_What is expected_
Scan the entries below for the word "bonding" and copy every line in which it occurs.

_Data for the task_
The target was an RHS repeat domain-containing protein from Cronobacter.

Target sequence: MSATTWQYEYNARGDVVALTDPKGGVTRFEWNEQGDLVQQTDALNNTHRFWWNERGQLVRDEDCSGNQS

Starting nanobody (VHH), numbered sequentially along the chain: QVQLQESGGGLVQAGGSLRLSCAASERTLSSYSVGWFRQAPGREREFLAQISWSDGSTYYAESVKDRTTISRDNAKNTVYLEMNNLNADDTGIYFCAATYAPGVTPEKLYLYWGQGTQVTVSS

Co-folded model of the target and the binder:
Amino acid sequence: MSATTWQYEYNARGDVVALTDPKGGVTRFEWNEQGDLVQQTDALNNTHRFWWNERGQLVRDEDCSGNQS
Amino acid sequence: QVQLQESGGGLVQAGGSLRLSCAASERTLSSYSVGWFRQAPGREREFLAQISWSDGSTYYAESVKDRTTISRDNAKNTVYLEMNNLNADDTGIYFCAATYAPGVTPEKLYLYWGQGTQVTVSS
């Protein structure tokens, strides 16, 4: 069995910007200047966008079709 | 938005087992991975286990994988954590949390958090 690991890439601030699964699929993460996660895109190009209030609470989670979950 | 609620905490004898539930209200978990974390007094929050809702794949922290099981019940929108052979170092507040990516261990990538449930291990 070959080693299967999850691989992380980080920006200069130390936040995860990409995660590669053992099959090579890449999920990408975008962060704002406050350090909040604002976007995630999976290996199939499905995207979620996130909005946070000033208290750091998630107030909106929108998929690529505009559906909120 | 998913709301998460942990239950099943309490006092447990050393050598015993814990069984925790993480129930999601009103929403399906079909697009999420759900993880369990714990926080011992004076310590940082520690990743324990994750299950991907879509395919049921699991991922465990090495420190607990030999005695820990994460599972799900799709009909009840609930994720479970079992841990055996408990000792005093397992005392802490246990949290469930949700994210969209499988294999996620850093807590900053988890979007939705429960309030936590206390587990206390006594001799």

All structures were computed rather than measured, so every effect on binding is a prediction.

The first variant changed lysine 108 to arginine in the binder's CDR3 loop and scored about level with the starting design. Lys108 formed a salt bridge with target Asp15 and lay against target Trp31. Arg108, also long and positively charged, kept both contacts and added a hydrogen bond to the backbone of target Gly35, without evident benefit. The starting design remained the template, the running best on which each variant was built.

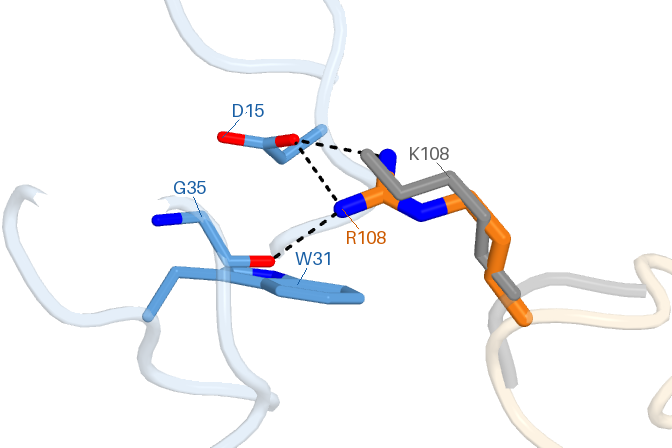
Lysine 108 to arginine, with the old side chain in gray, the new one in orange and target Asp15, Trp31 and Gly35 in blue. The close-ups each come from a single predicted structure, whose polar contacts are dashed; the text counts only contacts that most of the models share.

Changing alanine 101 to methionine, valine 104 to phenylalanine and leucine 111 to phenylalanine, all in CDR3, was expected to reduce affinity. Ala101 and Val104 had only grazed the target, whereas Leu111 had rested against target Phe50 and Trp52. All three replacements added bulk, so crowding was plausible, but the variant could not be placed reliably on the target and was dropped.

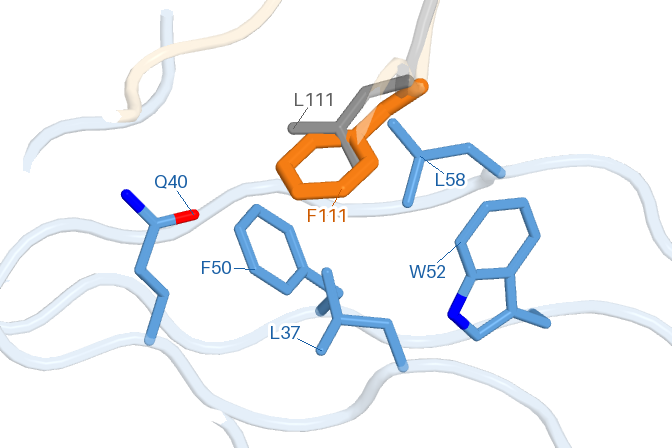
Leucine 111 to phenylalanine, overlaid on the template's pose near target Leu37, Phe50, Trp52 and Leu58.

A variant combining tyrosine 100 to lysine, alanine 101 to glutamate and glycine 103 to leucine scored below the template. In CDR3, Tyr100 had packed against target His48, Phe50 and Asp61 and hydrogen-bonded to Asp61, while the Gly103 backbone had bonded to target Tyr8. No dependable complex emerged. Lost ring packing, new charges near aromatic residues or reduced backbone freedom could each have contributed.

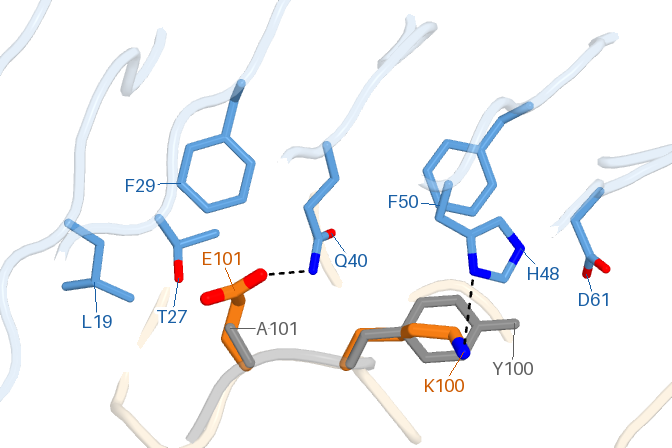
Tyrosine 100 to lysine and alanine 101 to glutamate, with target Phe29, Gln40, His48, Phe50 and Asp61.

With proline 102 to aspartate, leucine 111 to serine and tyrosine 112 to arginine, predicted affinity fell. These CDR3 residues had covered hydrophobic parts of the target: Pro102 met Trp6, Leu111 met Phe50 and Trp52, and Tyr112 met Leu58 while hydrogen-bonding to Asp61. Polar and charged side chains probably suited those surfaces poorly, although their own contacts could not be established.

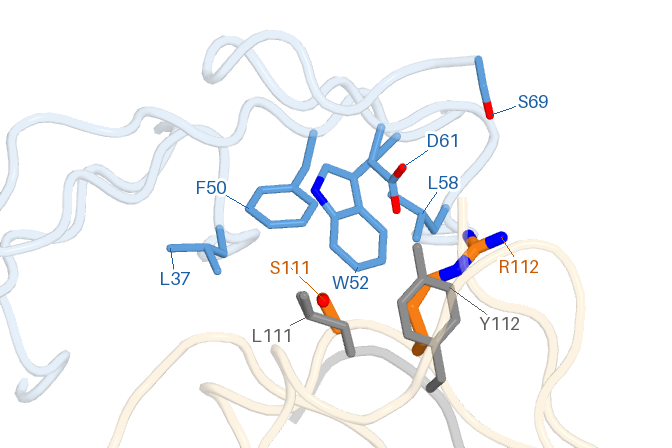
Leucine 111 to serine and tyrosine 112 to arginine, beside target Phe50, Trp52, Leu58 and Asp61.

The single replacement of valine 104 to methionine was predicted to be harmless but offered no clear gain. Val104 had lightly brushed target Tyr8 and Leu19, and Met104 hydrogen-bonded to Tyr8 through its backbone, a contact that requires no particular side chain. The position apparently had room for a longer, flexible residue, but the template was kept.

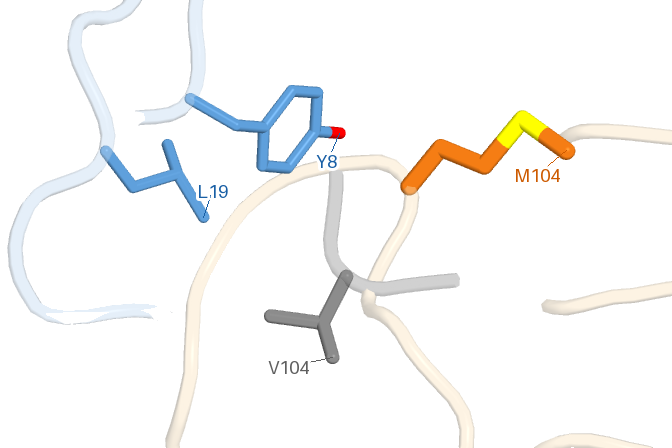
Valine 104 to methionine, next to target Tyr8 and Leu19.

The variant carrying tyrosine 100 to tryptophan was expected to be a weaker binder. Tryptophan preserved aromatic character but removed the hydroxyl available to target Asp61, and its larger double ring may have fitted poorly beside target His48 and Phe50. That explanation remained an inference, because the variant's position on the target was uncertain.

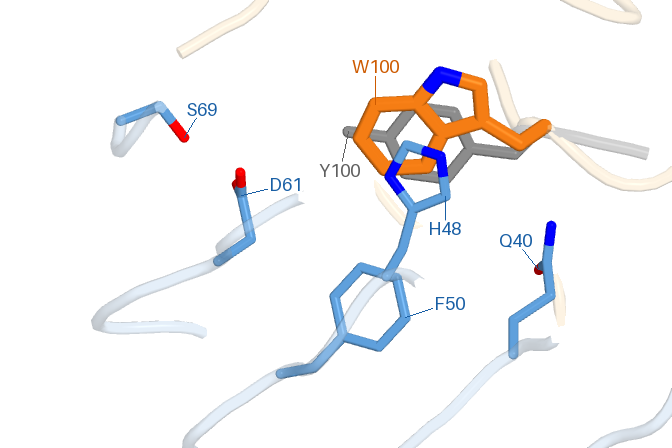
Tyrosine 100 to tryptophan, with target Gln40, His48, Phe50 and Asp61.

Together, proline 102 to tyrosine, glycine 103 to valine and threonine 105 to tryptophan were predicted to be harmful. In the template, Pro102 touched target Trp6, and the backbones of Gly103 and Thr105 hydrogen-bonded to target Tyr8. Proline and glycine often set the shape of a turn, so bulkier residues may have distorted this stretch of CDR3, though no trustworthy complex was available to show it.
...
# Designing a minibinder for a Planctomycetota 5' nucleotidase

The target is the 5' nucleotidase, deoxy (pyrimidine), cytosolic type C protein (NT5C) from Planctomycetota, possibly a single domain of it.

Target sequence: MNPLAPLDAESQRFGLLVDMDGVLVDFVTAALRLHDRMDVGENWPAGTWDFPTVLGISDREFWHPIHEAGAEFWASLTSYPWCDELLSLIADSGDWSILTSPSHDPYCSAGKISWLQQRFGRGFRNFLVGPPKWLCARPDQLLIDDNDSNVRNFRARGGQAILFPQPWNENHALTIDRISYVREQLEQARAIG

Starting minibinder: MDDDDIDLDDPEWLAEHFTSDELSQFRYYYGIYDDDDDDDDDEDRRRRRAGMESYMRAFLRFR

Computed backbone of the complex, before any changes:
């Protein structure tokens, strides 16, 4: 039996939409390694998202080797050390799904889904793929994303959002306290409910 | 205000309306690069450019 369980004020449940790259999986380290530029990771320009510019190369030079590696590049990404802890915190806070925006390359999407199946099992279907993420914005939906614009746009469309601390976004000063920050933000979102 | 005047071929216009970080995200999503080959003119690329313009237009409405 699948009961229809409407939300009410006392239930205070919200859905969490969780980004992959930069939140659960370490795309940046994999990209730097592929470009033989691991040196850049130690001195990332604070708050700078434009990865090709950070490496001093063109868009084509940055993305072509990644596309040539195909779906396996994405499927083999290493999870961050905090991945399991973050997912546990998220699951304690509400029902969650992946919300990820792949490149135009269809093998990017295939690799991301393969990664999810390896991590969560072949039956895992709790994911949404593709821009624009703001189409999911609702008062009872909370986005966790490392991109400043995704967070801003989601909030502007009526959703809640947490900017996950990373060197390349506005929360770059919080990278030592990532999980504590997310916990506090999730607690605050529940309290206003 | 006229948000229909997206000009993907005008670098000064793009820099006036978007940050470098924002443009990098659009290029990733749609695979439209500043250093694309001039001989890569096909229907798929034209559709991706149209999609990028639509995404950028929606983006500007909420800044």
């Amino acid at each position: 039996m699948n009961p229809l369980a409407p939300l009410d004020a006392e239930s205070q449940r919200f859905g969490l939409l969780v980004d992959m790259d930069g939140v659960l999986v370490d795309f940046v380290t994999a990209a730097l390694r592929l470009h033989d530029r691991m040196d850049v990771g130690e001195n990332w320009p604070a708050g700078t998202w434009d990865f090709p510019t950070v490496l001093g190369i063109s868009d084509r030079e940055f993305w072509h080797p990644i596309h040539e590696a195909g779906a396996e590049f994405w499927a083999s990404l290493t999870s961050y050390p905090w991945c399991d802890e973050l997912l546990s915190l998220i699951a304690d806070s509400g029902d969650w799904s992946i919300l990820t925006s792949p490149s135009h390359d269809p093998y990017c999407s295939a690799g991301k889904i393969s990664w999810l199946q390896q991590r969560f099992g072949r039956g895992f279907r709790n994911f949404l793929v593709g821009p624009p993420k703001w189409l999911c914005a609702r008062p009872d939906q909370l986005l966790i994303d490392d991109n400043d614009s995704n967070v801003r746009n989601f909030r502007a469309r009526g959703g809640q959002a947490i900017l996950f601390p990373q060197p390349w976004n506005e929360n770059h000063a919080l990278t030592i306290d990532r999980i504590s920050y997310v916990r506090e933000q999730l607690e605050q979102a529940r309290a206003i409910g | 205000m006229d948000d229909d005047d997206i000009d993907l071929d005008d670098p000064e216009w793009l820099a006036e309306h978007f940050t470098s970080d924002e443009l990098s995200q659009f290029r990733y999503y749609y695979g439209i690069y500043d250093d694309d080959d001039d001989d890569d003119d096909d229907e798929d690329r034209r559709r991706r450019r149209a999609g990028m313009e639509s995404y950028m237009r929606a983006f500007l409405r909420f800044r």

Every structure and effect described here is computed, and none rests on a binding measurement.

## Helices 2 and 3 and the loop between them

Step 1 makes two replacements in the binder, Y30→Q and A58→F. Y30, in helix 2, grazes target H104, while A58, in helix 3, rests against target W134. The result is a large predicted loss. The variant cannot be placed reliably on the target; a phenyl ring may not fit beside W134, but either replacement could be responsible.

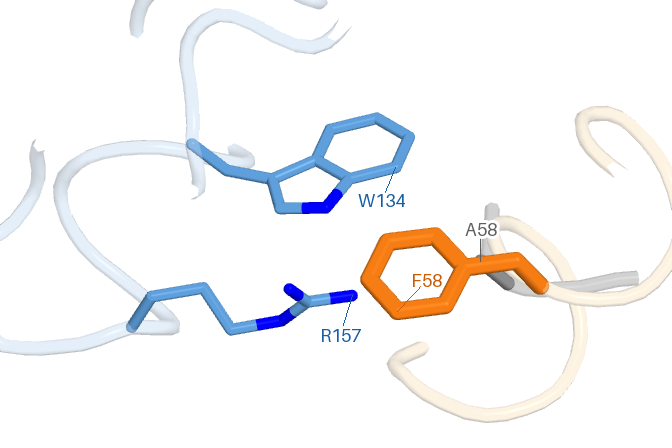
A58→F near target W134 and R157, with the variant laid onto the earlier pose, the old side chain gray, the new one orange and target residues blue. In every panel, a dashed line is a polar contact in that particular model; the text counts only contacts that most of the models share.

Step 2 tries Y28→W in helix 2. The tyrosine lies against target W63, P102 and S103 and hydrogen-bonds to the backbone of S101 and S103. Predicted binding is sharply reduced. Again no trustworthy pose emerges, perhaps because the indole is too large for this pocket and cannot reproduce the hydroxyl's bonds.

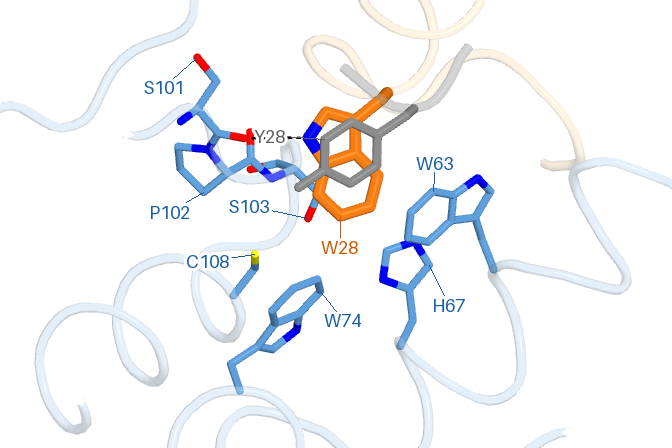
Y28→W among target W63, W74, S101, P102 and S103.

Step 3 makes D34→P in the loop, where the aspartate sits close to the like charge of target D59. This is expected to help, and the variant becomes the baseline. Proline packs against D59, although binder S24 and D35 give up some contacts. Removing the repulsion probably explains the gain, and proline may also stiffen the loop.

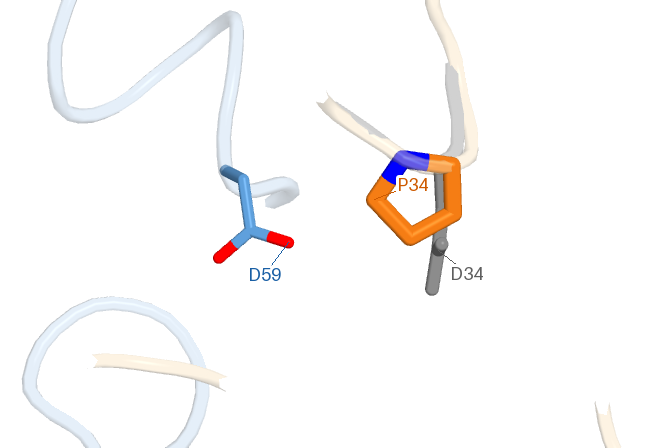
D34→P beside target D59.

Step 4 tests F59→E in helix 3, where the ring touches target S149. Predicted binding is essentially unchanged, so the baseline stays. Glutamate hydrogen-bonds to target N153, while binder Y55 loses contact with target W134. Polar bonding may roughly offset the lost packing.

_Answer box_
With proline 102 to aspartate, leucine 111 to serine and tyrosine 112 to arginine, predicted affinity fell. These CDR3 residues had covered hydrophobic parts of the target: Pro102 met Trp6, Leu111 met Phe50 and Trp52, and Tyr112 met Leu58 while hydrogen-bonding to Asp61. Polar and charged side chains probably suited those surfaces poorly, although their own contacts could not be established.
Step 4 tests F59→E in helix 3, where the ring touches target S149. Predicted binding is essentially unchanged, so the baseline stays. Glutamate hydrogen-bonds to target N153, while binder Y55 loses contact with target W134. Polar bonding may roughly offset the lost packing.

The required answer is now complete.